Harga pokok penjualan bukan hanya sekadar perhitungan yang dilakukan oleh semua perusahaan. Dalam hal ini jenis harga atau perhitungan yang satu ini memang menunjukkan jumlah dari semua biaya yang digunakan secara langsung.

Kegunaannya juga tidak sedikit, bahkan akan membantu untuk melihat seberapa besar biaya produksi yang dikeluarkan. Tidak heran jika cara menghitung HPP dinilai penting.

Memang secara umum, dalam melakukan perhitungan HPP terdiri dari beberapa biaya penting. Biaya tersebut diantaranya biaya tenaga kerja, biaya bahan baku dan juga biaya overhead.
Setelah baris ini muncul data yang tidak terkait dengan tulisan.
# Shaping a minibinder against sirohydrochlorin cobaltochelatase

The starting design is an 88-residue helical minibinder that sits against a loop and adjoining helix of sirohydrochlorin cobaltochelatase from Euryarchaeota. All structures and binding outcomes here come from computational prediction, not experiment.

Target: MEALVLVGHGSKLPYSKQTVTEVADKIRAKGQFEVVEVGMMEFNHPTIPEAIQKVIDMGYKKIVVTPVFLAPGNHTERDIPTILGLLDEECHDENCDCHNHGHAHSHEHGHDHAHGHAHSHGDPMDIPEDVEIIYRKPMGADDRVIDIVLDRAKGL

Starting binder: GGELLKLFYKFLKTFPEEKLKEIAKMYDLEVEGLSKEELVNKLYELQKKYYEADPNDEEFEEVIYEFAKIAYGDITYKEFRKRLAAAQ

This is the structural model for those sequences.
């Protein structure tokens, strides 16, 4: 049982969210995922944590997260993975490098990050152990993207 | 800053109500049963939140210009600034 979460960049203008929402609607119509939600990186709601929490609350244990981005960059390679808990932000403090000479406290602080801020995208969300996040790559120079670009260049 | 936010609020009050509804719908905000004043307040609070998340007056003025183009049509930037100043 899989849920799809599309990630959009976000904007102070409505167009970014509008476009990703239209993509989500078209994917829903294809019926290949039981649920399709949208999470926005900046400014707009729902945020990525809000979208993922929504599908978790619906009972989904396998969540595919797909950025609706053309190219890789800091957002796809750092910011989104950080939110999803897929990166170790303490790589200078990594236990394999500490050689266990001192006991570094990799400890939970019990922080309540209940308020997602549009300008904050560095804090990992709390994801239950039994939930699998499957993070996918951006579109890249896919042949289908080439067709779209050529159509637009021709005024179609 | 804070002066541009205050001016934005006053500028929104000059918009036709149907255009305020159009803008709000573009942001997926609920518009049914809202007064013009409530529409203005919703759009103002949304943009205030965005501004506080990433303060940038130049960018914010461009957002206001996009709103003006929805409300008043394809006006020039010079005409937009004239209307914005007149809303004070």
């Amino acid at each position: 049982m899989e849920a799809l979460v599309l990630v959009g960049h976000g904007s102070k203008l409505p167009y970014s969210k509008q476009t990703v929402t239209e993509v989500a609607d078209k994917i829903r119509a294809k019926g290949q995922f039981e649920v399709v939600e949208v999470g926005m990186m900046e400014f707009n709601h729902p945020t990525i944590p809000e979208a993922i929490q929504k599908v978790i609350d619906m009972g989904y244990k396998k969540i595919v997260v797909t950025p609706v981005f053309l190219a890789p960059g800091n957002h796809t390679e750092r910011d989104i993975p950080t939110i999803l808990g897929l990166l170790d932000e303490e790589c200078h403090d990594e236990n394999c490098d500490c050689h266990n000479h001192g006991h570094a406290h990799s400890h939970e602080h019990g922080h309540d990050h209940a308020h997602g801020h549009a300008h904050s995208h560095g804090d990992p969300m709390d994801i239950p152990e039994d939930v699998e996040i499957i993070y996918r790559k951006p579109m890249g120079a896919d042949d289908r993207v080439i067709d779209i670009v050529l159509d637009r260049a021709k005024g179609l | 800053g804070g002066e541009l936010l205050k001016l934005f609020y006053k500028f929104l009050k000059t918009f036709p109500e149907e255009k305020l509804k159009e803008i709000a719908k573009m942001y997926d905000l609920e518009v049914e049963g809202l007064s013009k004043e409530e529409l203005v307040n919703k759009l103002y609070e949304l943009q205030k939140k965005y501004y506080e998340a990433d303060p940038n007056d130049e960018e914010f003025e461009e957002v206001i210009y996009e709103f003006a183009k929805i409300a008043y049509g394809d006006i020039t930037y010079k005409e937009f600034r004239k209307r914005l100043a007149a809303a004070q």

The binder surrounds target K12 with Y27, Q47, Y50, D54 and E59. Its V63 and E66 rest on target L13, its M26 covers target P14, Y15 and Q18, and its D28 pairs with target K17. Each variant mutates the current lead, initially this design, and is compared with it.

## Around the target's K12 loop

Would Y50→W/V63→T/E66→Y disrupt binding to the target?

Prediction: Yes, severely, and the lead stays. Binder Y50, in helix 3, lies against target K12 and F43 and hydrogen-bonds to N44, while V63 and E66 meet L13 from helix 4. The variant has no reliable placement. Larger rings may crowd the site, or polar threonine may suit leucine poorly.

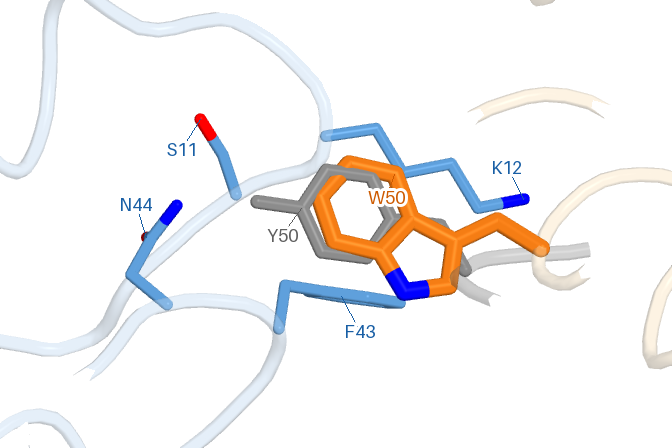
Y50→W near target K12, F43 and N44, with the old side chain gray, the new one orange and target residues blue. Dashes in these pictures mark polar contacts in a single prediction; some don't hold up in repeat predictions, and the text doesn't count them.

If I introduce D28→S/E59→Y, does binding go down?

Bukan hanya untuk melihat besarnya biaya produksi saja, namun HPP juga dibutuhkan untuk menentukan harga jual untuk perusahaan, melihat laba dan rugi dan masih banyak lagi. Berikut ini adalah cara untuk menghitung HPP.

Cara Cepat Menghitung HPP

1. Cara Menghitung Biaya Bahan Baku

Rumus : Bahan baku terpakai = Saldo awal bahan baku + pembelian bahan baku – saldo akhir bahan baku.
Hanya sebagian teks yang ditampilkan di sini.